- Opening Delimiter -
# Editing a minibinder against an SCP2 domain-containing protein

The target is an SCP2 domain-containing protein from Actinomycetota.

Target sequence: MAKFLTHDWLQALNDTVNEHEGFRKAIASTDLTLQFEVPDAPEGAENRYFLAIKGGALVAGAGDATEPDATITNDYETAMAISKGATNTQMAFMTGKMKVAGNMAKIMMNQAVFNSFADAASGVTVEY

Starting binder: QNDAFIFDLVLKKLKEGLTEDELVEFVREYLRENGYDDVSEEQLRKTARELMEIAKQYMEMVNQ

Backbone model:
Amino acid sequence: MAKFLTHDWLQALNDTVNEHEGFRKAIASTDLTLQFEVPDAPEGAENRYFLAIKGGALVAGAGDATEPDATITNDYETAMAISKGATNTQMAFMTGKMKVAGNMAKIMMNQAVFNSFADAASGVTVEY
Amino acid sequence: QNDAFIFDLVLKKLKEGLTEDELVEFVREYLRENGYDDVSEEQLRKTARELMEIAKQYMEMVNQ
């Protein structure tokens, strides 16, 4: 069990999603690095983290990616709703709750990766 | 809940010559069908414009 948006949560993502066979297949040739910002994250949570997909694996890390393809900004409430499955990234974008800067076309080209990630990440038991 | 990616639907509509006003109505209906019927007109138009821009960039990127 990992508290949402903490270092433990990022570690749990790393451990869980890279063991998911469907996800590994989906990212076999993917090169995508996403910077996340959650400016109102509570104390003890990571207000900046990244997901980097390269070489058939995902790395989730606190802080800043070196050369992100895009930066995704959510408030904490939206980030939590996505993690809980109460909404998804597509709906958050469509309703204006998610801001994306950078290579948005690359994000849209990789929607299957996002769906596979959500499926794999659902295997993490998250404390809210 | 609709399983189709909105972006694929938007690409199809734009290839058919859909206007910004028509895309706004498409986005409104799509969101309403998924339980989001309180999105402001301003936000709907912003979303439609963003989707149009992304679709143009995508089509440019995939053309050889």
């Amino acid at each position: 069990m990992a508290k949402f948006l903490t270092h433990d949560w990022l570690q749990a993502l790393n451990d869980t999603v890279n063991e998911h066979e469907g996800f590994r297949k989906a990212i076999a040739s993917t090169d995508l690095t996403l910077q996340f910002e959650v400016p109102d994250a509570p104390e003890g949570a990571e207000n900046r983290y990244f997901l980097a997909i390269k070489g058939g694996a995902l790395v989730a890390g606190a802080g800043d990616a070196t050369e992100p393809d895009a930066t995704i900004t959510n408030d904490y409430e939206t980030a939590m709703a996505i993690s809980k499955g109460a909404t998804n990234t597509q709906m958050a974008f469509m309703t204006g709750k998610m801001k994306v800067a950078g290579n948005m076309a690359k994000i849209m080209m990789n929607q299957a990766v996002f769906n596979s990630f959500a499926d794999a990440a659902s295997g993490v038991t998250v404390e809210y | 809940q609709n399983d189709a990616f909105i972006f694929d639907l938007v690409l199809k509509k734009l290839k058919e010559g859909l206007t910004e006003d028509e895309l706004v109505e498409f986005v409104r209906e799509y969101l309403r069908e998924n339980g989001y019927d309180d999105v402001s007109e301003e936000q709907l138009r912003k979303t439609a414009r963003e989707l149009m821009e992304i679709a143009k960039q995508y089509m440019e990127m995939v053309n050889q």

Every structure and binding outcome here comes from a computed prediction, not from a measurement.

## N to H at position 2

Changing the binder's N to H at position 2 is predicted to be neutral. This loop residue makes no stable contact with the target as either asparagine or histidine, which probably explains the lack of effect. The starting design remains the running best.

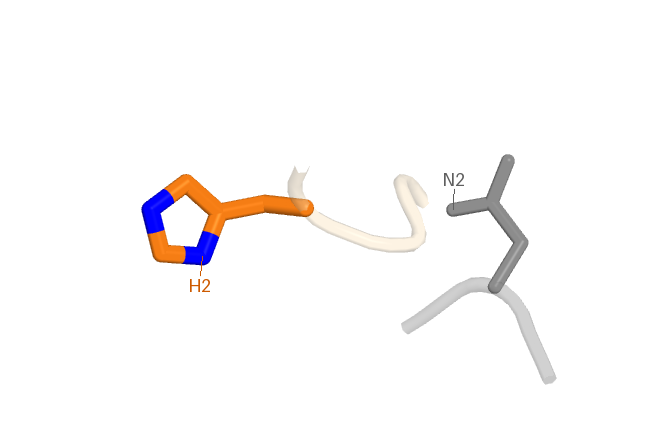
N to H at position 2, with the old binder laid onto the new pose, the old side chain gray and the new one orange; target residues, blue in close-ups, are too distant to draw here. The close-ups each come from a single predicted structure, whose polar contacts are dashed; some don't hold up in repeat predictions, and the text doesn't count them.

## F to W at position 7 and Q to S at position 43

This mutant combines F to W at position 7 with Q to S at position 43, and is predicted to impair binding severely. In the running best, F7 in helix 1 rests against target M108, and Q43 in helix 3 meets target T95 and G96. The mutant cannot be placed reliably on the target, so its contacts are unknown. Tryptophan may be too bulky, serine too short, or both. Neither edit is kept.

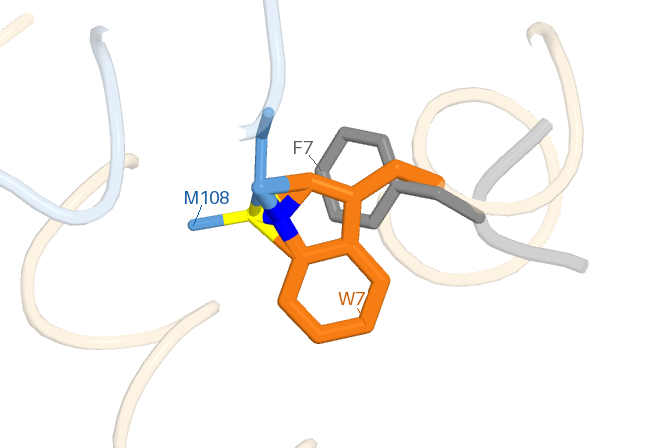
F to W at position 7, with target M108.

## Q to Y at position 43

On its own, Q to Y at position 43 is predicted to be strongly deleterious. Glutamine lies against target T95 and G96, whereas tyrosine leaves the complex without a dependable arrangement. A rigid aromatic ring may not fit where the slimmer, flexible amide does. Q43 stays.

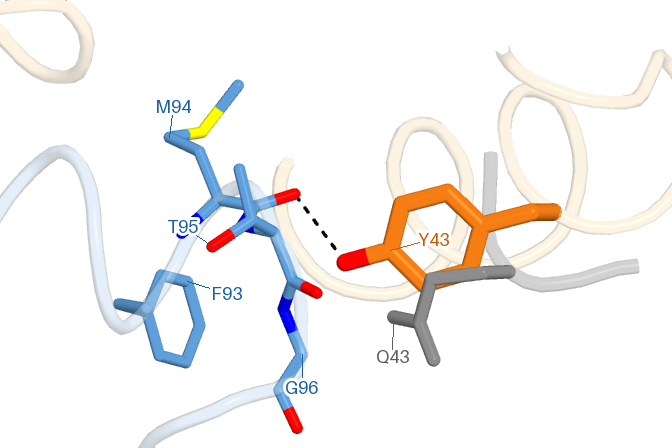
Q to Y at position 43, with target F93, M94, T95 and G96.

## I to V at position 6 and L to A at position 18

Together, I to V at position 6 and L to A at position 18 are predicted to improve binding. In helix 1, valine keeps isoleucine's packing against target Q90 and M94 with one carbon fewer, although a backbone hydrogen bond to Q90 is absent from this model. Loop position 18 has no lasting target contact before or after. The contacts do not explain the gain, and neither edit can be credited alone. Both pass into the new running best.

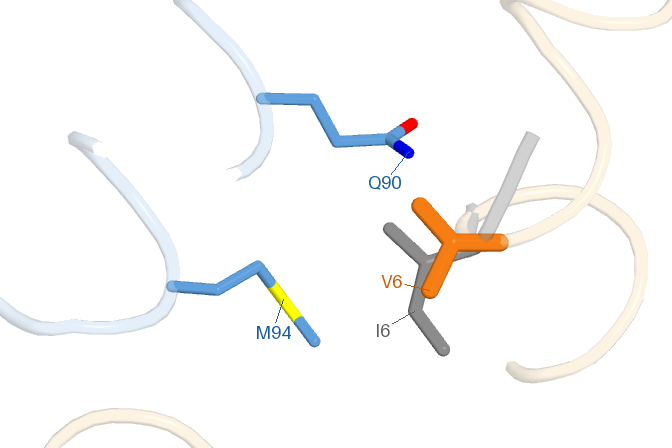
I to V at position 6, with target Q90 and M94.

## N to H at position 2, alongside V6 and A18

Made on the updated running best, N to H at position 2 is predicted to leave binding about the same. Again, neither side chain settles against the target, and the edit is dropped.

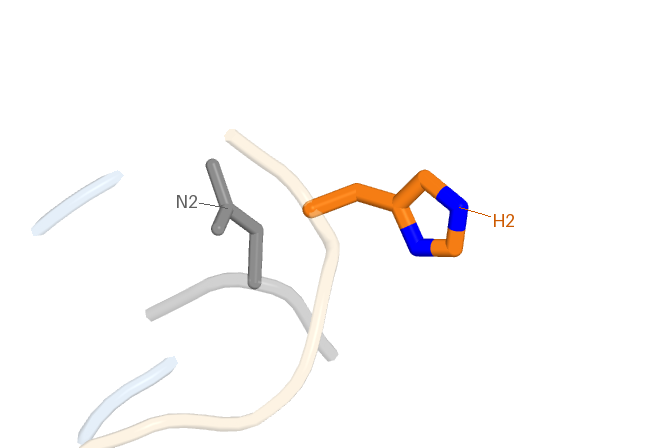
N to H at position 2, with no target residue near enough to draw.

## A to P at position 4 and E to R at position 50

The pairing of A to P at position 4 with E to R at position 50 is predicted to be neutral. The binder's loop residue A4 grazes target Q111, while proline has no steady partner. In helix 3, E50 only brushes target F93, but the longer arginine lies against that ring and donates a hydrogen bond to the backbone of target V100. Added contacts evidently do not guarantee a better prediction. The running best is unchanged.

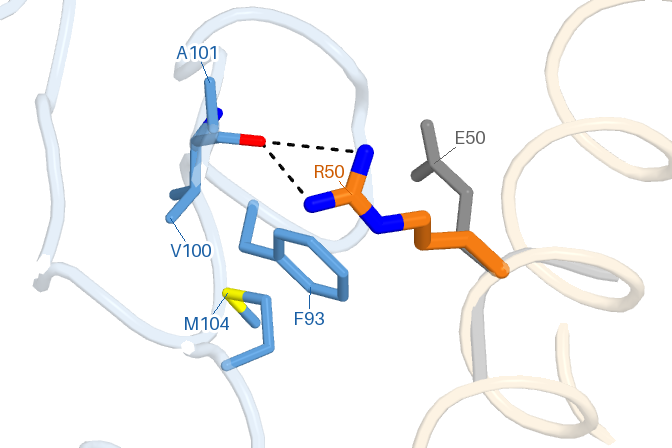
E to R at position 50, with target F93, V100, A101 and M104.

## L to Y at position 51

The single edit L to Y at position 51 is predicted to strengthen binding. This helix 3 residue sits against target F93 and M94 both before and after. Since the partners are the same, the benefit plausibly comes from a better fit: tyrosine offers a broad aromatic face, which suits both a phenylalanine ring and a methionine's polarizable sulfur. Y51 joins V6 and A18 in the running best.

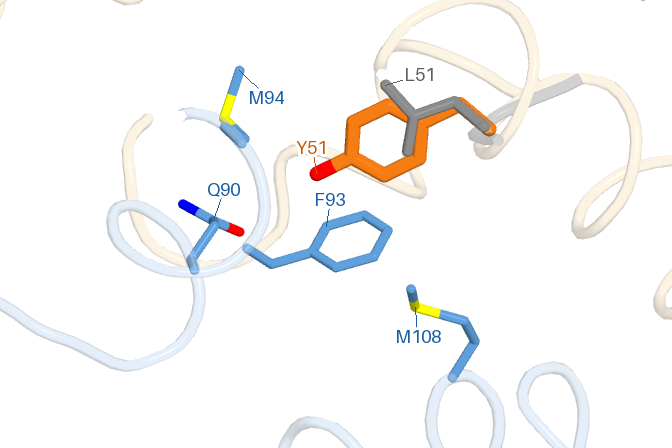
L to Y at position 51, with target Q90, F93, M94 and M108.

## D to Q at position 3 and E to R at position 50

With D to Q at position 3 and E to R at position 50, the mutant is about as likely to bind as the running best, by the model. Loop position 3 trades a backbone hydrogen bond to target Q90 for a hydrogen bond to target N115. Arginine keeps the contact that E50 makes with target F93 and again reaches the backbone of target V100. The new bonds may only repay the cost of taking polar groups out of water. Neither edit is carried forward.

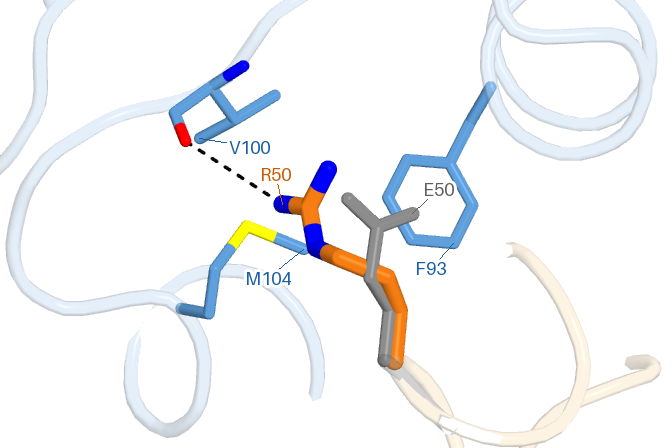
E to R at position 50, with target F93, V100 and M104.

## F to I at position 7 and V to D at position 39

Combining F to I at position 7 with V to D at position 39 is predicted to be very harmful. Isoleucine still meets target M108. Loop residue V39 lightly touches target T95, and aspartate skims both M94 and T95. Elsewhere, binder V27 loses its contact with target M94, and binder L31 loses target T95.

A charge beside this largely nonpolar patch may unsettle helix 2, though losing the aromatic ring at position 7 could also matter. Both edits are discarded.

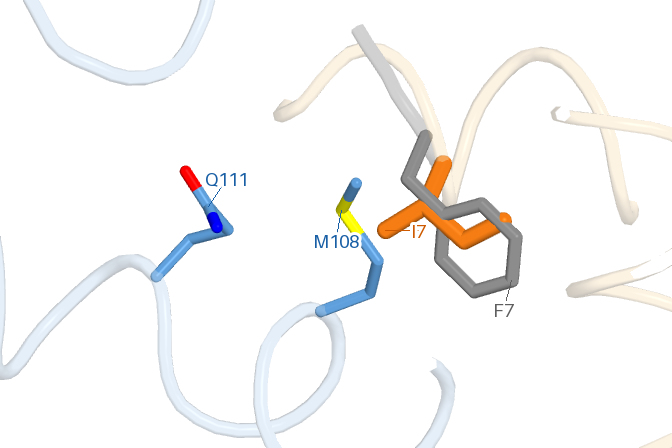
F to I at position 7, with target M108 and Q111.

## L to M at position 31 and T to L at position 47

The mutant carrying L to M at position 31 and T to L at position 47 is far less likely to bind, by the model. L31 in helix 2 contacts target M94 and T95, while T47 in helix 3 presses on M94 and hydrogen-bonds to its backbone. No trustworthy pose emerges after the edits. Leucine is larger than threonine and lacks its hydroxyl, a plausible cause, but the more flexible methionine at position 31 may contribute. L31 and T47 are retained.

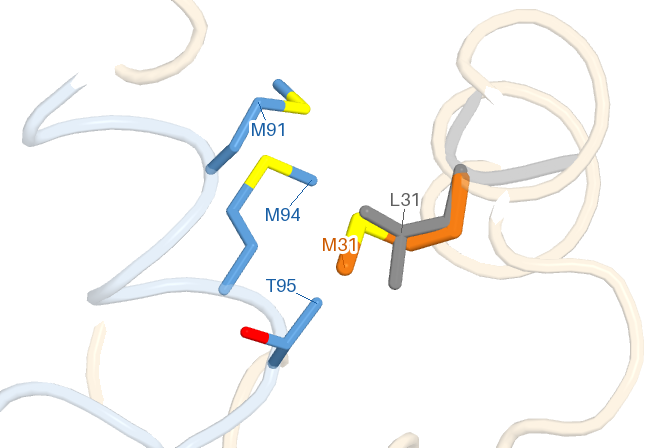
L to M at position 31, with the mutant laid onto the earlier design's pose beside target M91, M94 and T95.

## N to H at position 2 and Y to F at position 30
- Closing Delimiter -
Work to be completed -> Please return, exactly and with pictures omitted, the lines from the line holding "F to I at position 7, with" through the end of the data above, inclusive.

Result of this task ->
F to I at position 7, with target M108 and Q111.

## L to M at position 31 and T to L at position 47

The mutant carrying L to M at position 31 and T to L at position 47 is far less likely to bind, by the model. L31 in helix 2 contacts target M94 and T95, while T47 in helix 3 presses on M94 and hydrogen-bonds to its backbone. No trustworthy pose emerges after the edits. Leucine is larger than threonine and lacks its hydroxyl, a plausible cause, but the more flexible methionine at position 31 may contribute. L31 and T47 are retained.

L to M at position 31, with the mutant laid onto the earlier design's pose beside target M91, M94 and T95.

## N to H at position 2 and Y to F at position 30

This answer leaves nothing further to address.